=== Section Start ===

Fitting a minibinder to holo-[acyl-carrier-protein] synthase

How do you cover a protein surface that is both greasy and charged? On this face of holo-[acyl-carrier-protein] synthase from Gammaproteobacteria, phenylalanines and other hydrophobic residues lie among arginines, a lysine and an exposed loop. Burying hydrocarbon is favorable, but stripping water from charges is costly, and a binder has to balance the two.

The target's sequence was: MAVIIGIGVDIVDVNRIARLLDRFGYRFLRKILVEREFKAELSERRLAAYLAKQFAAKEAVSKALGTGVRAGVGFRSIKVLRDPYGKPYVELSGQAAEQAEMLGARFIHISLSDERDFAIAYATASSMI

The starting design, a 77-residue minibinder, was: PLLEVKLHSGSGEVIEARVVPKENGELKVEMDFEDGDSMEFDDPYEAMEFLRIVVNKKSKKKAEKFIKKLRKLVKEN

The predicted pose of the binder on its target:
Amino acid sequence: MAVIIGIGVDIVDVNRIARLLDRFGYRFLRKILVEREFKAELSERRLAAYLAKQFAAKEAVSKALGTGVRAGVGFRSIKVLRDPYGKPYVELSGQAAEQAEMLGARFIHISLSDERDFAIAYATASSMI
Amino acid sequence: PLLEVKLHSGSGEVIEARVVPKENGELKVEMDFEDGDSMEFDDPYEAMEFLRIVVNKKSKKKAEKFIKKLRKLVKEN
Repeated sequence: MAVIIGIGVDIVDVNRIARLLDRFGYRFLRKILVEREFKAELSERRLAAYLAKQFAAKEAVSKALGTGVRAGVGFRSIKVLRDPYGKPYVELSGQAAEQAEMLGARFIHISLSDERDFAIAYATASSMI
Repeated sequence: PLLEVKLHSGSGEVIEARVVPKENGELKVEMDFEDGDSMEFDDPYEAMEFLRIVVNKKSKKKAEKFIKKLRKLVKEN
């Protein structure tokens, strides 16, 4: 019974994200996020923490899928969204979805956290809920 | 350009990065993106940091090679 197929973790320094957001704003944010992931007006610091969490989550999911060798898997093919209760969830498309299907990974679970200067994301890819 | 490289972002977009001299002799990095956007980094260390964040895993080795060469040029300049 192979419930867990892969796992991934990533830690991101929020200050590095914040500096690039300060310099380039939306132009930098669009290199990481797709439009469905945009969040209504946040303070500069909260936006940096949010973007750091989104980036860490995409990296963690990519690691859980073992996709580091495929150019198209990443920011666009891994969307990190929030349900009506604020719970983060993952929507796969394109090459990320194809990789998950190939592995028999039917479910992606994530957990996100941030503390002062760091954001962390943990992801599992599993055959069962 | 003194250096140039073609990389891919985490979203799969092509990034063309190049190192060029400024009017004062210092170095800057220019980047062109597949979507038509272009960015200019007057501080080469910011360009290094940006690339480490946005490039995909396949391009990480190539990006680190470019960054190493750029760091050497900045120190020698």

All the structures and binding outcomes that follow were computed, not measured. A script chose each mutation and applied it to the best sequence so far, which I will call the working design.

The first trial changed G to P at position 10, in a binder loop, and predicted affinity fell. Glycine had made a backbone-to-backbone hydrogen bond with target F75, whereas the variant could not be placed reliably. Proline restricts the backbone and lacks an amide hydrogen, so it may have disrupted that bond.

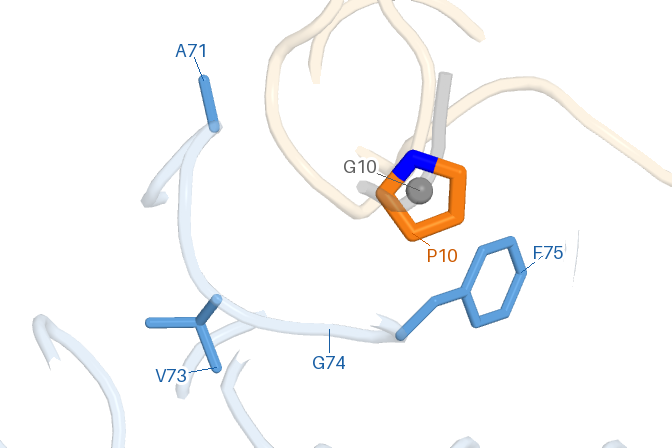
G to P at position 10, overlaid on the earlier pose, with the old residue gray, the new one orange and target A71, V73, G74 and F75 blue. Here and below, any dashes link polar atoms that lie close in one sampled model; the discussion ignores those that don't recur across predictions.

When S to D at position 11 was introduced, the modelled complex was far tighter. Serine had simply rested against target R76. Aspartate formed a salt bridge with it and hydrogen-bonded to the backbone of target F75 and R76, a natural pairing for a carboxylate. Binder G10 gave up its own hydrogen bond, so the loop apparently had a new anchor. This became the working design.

=== Section End ===

Each line between the start of the listing above and the line containing "The target's sequence", with both ends counted, is to be set down unchanged.

Fitting a minibinder to holo-[acyl-carrier-protein] synthase

How do you cover a protein surface that is both greasy and charged? On this face of holo-[acyl-carrier-protein] synthase from Gammaproteobacteria, phenylalanines and other hydrophobic residues lie among arginines, a lysine and an exposed loop. Burying hydrocarbon is favorable, but stripping water from charges is costly, and a binder has to balance the two.

The target's sequence was: MAVIIGIGVDIVDVNRIARLLDRFGYRFLRKILVEREFKAELSERRLAAYLAKQFAAKEAVSKALGTGVRAGVGFRSIKVLRDPYGKPYVELSGQAAEQAEMLGARFIHISLSDERDFAIAYATASSMI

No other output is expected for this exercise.